Modular representations of algebraic groups

2018 Fiscal Year Final Research Report

• Project/Area Number: 15K04789
• Research Category: Grant-in-Aid for Scientific Research (C)
• Allocation Type: Multi-year Fund
• Section: 一般
• Research Field: Algebra
• Research Institution: Osaka City University
• Principal Investigator: KANEDA masaharu 大阪市立大学, 大学院理学研究科, 教授 (60204575)
• Research Collaborator: TANISAKI TOSHIYUKI ; YAGITA NOBUAKI ; TEZUKA MICHISHIGE ; FURUSAWA MASAAKI ; KIMURA YOSHIYUKI ; KAWATA SHIGETO
• Project Period (FY): 2015-04-01 – 2019-03-31
• Keywords: algebraic groups / Frobenius morphism / representation theory

Outline of Final Research Achievements

Let G denote a reductive algebraic group split over a field of characteristic p>0. In joint work with Abe noriyuki we determined for p>>0 the Loewy structure of the G_1T-Verma modules of singular highest weights, G_1 the Frobenius kernel of G and T a maximal torus of G. On the Grassmannian Gr(2,5) and on G/P with G in type G_2 and P a maximal parabolic subgroup of G we verified for p>>0 our conjecture that the the Frobenius direct image of the structure sheaf of G/P contains a Karoubian complete strongly exceptional poset of coherent sheaves.
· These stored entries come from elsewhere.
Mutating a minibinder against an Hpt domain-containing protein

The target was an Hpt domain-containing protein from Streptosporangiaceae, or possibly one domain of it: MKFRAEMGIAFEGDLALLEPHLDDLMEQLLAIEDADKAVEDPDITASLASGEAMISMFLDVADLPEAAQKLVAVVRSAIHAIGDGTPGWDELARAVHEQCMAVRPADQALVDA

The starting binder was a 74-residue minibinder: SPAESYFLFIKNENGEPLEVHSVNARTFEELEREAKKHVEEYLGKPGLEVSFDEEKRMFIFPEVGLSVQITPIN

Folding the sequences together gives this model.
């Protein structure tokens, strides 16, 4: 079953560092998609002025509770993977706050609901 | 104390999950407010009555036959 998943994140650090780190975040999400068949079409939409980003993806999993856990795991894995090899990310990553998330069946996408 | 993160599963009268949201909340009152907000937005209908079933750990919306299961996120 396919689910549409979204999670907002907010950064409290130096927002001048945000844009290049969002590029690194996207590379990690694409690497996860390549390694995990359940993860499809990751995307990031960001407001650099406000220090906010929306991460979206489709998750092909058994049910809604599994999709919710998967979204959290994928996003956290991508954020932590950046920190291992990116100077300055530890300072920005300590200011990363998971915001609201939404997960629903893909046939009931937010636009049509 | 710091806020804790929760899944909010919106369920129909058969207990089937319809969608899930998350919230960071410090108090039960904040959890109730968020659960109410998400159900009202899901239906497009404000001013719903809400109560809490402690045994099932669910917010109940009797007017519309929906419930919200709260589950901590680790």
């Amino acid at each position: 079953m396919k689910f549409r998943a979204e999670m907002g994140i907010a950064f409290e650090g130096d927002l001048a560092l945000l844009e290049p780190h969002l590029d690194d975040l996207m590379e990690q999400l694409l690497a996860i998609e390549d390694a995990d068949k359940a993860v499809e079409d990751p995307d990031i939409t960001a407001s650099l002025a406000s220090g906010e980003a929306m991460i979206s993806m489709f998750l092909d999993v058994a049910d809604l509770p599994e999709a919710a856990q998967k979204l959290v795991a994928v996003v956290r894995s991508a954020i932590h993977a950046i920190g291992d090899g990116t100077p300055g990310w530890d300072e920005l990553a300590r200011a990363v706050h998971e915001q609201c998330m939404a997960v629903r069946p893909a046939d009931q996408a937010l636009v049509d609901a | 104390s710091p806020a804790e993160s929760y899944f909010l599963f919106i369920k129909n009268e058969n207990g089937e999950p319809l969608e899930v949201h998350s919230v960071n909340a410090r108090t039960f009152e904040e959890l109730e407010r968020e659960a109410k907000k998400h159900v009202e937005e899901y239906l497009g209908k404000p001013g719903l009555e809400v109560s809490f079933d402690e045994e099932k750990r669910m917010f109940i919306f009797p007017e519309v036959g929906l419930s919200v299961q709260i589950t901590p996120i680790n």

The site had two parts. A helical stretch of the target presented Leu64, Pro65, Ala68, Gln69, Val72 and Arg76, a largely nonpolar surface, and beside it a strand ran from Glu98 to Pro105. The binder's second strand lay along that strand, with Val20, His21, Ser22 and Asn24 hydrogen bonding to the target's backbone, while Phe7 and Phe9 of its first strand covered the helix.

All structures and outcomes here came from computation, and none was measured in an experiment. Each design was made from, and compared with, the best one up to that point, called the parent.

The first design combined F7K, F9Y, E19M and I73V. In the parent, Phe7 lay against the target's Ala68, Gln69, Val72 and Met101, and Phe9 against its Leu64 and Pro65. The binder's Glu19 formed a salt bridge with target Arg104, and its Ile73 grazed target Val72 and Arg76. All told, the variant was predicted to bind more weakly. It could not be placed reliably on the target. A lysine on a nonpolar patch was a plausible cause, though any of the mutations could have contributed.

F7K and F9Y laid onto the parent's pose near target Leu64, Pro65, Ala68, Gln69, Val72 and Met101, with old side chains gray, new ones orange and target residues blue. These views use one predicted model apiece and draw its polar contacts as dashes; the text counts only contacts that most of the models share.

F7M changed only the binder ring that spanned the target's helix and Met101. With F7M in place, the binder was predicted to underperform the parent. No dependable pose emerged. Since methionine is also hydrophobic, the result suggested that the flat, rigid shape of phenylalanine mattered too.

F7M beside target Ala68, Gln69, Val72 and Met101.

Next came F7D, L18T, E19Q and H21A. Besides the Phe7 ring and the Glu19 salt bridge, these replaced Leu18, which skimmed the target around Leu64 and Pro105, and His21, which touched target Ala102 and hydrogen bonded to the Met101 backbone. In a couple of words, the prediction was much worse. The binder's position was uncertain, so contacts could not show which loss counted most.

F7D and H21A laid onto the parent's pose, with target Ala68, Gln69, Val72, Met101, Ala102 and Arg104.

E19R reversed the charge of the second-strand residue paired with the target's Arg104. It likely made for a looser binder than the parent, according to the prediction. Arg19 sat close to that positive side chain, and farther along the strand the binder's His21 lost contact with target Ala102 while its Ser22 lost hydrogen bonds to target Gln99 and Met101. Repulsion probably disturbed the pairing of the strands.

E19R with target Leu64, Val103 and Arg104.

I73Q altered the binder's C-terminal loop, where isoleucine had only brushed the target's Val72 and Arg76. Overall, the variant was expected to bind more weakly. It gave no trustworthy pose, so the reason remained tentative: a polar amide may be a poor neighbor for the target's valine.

In type G_2 we also found that the Frobenius direct image has a nonzero self-extension, implying that the sheaf of rings of small differential operator on G/P has a non-vanishing 1st cohomology. In joint work with Michel Gros we described a new characterization, thanks to Donkin, of the Frobenius contraction, showing in particular that the Frobenius contraction preserves injectivity and the existence of a good filtration.

Free Research Field

代数学

Academic Significance and Societal Importance of the Research Achievements

上記中，GがG_2型でPのLevi部分群がGのshort simple rootを持つときには，G/Pの構造層のFrobenius direct imageは，我々の予想通りKaroubian complete strongly exceptional posetを持つだけで無く，余分な直既約成分を持ち，そのself-extensionは消えないことを発見した。新たなFrobenius contractionの特徴付けにより，Frobenius contractionがinjectivityやgood filtrationの存在を保つことが分かる。